Of course, the reasons are the very appealing multiples. If IMS would pay an EBITDA ratio of 13 times, which is consistent with its own valuation, a deal tag of $1.2 billion would be more appropriate. As a matter of fact, such a "fair" deal tag corresponds to the jump in the market valuation of IMS and the actual money paid for Cegedim.
On top of this is the potential for another $50 million in annual synergies in three years' time, which is very valuable as well.

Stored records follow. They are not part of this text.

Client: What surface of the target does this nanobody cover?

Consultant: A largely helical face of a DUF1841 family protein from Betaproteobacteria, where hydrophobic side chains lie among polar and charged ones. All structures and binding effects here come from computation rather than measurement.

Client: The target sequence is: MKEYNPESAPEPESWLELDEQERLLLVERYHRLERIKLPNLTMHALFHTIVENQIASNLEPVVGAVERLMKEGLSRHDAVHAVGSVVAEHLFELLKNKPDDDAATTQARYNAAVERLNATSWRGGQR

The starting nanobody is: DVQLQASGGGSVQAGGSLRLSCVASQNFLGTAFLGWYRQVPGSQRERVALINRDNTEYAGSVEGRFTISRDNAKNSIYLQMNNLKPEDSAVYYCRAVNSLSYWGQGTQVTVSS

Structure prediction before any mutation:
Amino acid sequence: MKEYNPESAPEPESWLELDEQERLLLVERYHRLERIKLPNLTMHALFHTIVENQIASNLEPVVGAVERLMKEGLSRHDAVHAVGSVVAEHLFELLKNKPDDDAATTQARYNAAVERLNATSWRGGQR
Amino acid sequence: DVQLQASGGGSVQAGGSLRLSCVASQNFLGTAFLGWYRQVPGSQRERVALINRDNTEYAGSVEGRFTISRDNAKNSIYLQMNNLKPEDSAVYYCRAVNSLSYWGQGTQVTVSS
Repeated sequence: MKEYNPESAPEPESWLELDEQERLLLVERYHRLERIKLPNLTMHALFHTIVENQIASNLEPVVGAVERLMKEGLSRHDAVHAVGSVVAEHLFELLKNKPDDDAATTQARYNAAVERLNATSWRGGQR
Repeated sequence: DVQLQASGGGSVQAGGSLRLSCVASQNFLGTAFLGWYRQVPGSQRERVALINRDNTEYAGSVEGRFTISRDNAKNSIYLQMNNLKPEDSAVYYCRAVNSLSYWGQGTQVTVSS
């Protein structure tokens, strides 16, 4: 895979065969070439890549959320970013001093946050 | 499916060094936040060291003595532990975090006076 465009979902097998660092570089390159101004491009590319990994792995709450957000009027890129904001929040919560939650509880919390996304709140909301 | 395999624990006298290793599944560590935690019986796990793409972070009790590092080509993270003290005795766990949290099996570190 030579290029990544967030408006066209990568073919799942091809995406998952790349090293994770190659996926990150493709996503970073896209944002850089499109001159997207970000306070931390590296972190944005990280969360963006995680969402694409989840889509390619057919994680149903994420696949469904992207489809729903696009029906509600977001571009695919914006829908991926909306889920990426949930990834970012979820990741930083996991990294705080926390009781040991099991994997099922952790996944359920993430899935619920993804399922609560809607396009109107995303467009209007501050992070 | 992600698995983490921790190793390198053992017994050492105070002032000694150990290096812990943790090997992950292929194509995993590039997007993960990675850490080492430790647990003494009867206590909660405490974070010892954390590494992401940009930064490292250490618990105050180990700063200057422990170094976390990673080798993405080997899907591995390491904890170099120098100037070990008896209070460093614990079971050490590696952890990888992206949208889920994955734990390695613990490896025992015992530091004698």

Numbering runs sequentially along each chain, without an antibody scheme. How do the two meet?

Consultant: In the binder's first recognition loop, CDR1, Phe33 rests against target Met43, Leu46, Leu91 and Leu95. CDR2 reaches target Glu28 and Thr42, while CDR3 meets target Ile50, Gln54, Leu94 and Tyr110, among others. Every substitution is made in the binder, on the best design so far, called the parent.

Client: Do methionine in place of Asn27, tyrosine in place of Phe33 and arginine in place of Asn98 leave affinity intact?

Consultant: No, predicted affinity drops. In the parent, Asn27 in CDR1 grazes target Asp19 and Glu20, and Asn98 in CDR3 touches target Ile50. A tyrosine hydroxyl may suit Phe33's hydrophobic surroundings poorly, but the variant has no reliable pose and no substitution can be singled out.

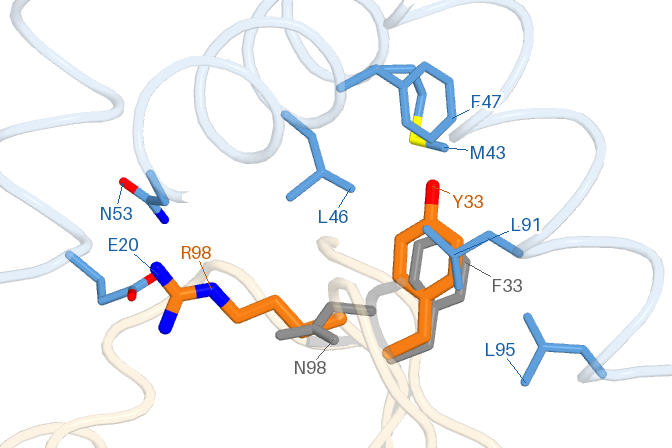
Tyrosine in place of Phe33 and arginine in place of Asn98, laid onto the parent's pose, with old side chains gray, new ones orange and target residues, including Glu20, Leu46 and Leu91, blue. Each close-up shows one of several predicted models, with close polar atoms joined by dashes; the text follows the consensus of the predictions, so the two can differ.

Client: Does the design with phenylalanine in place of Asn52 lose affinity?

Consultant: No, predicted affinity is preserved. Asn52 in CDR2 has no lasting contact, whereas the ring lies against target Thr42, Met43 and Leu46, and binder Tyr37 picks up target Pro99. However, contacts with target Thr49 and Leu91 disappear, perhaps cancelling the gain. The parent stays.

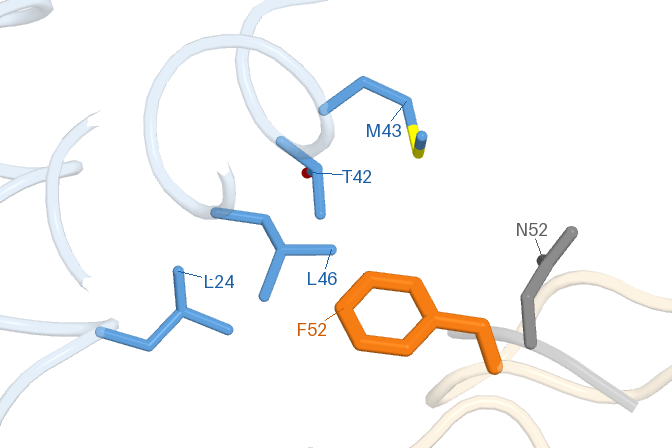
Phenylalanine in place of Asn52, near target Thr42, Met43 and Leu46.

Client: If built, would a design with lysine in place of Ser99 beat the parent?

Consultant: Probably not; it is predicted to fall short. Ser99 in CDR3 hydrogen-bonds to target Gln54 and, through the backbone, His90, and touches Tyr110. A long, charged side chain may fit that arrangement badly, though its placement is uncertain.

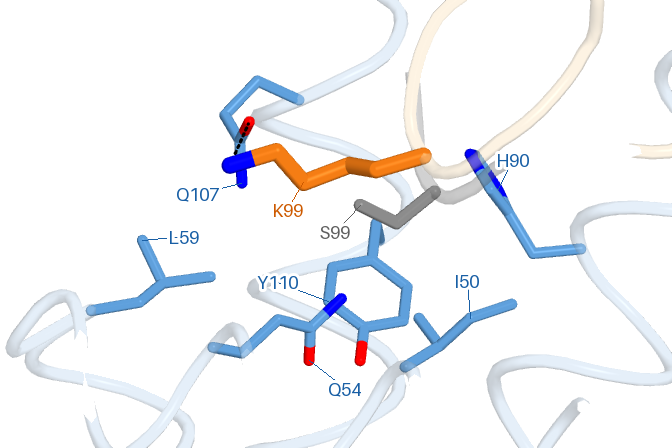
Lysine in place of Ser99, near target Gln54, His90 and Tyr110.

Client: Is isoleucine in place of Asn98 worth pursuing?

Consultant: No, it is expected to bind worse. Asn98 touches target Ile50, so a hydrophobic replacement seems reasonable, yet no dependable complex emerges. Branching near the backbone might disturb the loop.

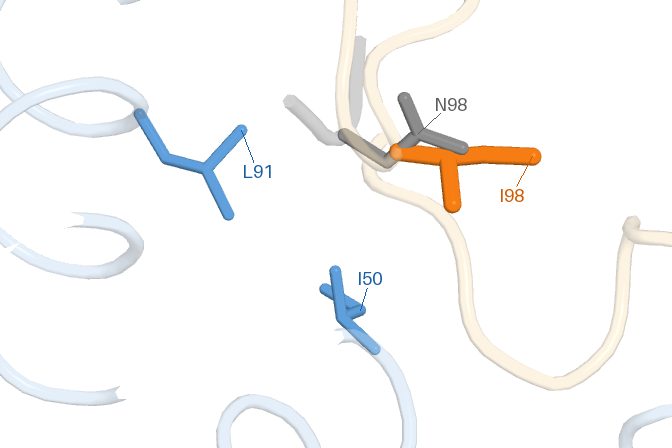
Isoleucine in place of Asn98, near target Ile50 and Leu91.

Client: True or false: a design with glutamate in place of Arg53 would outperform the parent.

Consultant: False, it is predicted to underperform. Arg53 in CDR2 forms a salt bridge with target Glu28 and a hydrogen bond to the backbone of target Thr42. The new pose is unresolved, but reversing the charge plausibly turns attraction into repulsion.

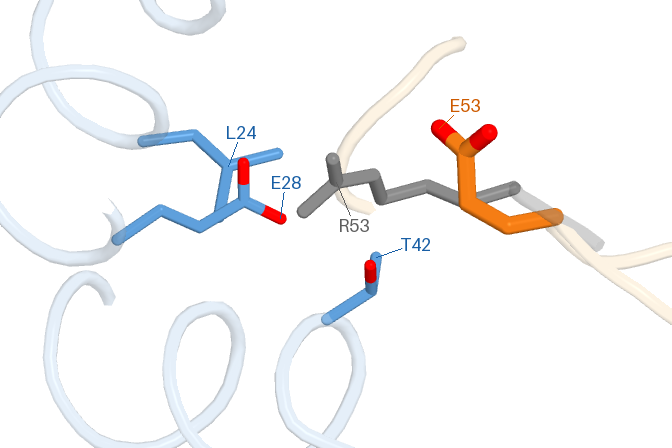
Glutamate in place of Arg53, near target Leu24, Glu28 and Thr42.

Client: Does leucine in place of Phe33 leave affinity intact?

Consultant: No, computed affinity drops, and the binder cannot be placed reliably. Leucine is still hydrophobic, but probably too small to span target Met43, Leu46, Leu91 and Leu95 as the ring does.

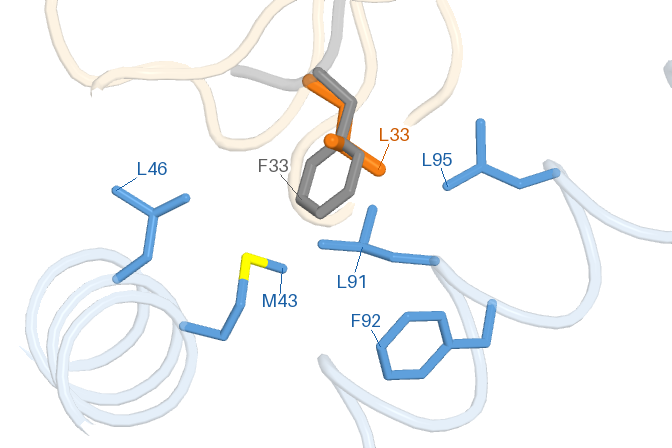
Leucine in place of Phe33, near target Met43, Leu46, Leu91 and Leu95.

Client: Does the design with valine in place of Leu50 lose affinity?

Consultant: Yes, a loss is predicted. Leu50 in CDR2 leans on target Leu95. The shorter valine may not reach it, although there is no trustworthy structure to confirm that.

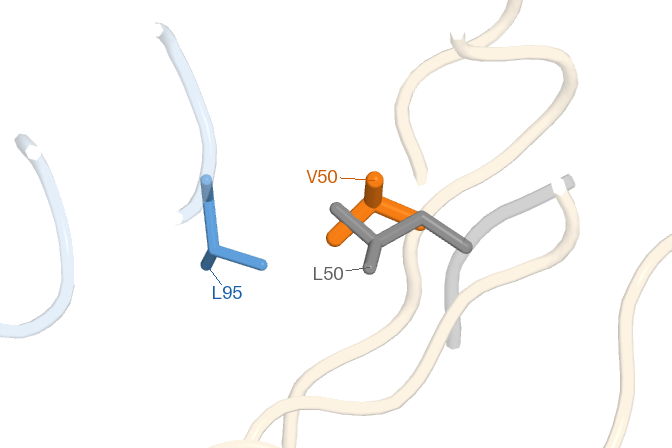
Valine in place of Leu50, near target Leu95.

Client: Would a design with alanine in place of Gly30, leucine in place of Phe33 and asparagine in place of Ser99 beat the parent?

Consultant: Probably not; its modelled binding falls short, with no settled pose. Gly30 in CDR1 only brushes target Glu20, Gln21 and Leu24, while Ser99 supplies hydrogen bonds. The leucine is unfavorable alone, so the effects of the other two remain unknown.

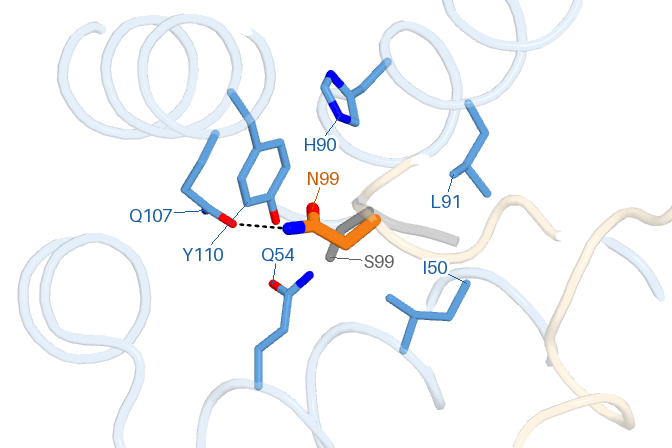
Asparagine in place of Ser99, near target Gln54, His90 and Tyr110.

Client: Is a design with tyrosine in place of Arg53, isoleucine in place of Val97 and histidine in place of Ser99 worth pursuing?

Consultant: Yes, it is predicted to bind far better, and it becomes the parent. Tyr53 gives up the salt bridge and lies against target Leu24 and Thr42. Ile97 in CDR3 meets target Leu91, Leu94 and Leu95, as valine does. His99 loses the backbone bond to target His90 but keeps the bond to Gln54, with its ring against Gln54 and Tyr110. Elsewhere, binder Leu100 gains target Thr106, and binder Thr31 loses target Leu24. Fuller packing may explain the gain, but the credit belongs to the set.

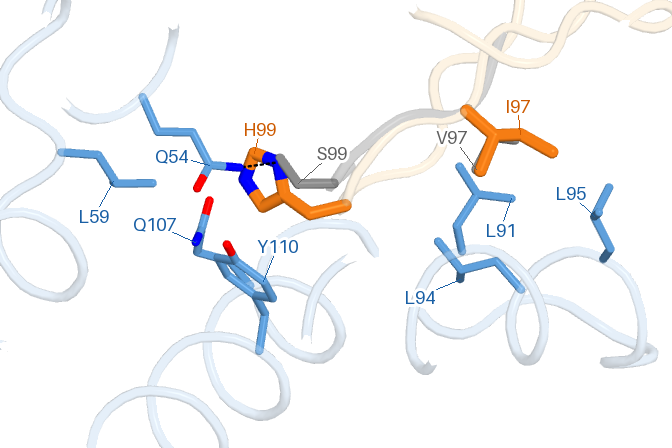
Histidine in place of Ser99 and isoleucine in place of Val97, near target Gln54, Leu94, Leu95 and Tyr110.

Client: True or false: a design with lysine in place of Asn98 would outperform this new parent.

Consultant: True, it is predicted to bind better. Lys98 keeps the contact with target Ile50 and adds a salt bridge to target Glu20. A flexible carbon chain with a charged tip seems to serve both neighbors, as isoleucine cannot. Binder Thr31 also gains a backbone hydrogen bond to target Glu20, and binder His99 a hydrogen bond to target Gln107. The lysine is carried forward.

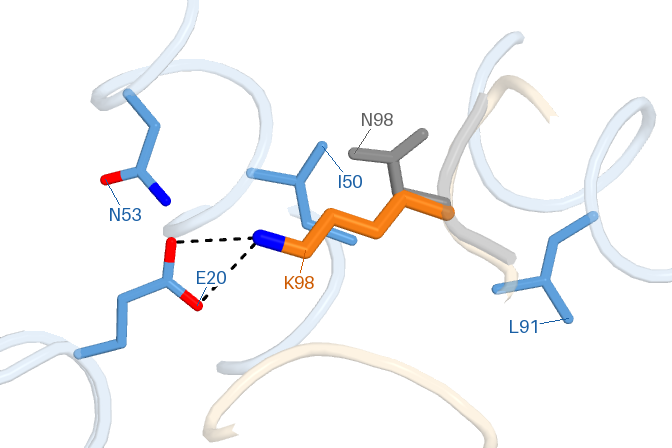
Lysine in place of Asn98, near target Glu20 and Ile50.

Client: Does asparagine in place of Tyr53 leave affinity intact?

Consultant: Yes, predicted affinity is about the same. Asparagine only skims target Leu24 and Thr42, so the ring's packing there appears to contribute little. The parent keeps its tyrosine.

Don't get me wrong, I think IMS Health made a stellar deal with anticipated synergies alone being able to justify the company's price tag. As a matter of fact, a fair valuation of Cegedim based on similar valuation multiples as IMS leads me to believe the present value of synergies could be worth $1.5-$2.0 billion, in my opinion.
Despite the very accretive deal, I remain cautious given the overall valuation of the core business. IMS will operate with roughly $4 billion in debt and report very modest GAAP earnings, which makes the valuation a bit steep. Key things to look forward to in the future are debt refinancing attempts, integration efforts and the general outlook for the business.
I will continue to operate on the sidelines, but will keep a close eye on the progress made in the meantime.
Disclosure: The author has no positions in any stocks mentioned, and no plans to initiate any positions within the next 72 hours. The author wrote this article themselves, and it expresses their own opinions. The author is not receiving compensation for it (other than from Seeking Alpha). The author has no business relationship with any company whose stock is mentioned in this article.